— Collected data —
________________________

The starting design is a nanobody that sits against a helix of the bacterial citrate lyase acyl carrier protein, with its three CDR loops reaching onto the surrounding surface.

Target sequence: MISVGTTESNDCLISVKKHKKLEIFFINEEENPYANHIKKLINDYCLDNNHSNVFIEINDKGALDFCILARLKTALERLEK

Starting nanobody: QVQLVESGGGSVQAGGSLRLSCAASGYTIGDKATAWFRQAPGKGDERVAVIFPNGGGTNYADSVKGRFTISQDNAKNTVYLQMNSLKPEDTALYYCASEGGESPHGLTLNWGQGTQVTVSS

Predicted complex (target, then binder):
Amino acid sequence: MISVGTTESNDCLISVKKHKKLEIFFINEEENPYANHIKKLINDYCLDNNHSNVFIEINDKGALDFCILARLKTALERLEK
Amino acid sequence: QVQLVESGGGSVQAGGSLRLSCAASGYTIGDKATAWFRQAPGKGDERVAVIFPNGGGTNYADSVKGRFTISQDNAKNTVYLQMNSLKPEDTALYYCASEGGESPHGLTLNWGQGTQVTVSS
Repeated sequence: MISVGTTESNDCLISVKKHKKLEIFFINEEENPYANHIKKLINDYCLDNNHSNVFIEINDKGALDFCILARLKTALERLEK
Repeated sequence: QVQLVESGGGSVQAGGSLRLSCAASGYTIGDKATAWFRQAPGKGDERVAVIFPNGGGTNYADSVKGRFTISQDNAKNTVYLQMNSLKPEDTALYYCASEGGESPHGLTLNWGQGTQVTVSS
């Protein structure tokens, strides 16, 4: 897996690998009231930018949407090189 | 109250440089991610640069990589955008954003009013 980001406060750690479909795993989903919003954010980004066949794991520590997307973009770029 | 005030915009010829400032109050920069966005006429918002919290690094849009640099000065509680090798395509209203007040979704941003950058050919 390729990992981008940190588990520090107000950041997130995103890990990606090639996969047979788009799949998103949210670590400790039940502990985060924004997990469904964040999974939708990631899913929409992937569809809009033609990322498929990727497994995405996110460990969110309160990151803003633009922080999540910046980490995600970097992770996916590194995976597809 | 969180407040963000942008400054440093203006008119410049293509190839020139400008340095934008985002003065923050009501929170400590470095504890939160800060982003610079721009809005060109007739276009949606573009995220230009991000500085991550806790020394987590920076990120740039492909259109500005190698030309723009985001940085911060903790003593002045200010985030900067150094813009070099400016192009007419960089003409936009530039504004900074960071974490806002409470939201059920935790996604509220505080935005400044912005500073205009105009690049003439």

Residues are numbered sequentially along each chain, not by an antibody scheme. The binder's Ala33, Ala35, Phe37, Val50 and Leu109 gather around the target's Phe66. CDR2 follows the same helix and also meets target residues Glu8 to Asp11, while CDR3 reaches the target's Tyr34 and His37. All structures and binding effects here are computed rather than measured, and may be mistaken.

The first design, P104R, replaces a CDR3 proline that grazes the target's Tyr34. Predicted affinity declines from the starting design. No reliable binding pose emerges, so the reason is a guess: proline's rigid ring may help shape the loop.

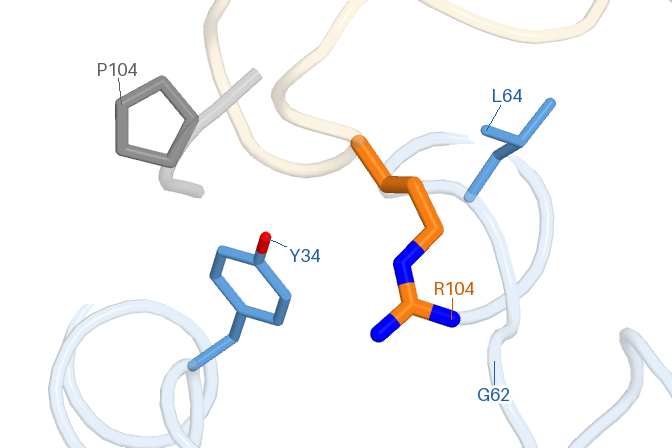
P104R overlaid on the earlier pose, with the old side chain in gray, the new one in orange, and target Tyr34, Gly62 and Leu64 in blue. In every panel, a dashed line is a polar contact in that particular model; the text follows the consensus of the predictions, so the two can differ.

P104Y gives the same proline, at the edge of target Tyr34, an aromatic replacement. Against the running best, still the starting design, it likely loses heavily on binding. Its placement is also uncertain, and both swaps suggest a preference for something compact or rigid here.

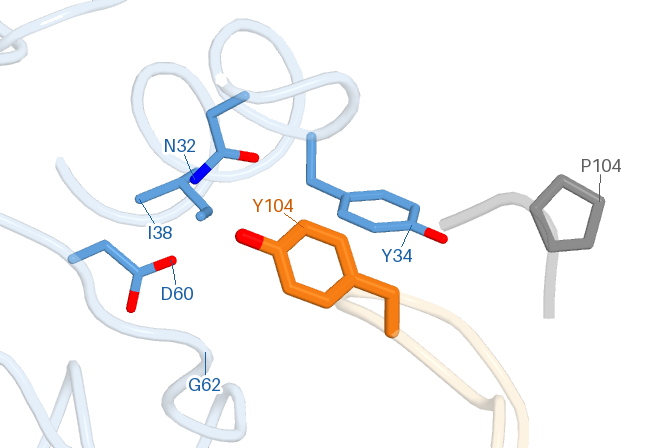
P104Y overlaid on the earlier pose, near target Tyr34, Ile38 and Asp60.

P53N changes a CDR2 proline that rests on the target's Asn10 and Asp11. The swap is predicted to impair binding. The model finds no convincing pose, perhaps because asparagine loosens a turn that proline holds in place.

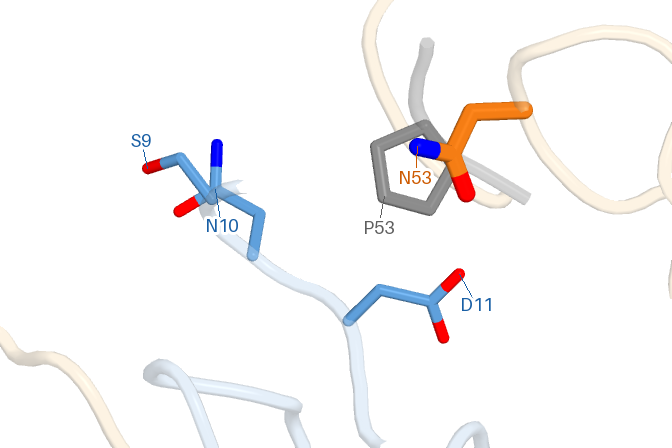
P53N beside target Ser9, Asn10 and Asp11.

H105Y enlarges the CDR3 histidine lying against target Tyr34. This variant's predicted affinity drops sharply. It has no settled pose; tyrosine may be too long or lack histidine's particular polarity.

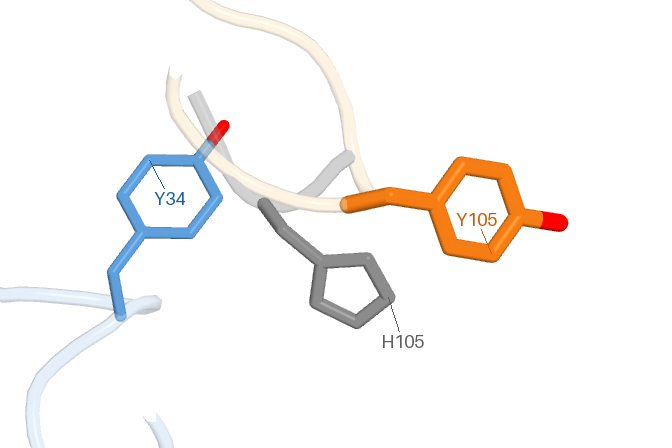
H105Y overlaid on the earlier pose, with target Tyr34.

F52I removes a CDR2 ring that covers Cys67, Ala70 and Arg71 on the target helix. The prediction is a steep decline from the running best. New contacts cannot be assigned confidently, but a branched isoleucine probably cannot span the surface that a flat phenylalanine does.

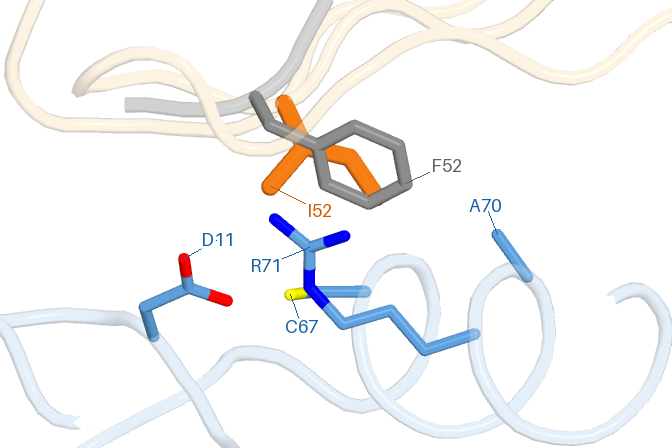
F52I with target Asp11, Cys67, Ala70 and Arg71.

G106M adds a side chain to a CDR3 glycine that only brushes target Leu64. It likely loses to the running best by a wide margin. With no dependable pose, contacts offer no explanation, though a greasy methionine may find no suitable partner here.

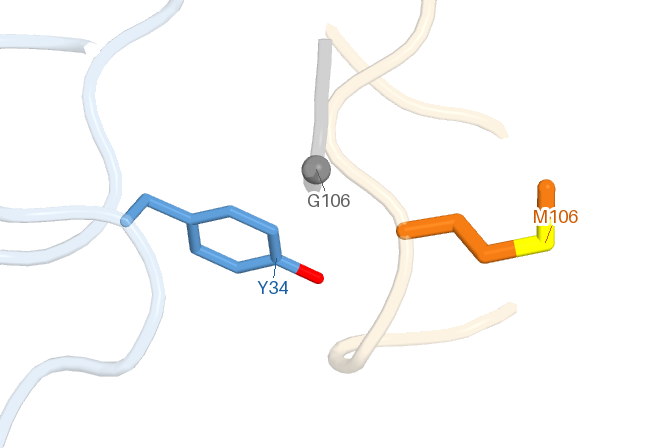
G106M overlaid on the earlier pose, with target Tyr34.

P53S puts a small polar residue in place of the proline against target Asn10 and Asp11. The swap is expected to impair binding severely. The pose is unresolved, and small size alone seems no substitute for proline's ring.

________________________

— Assignment —
Would you please filter the lines above and copy every one that includes "overlaid"?

— Written solution —
P104R overlaid on the earlier pose, with the old side chain in gray, the new one in orange, and target Tyr34, Gly62 and Leu64 in blue. In every panel, a dashed line is a polar contact in that particular model; the text follows the consensus of the predictions, so the two can differ.
P104Y overlaid on the earlier pose, near target Tyr34, Ile38 and Asp60.
H105Y overlaid on the earlier pose, with target Tyr34.
G106M overlaid on the earlier pose, with target Tyr34.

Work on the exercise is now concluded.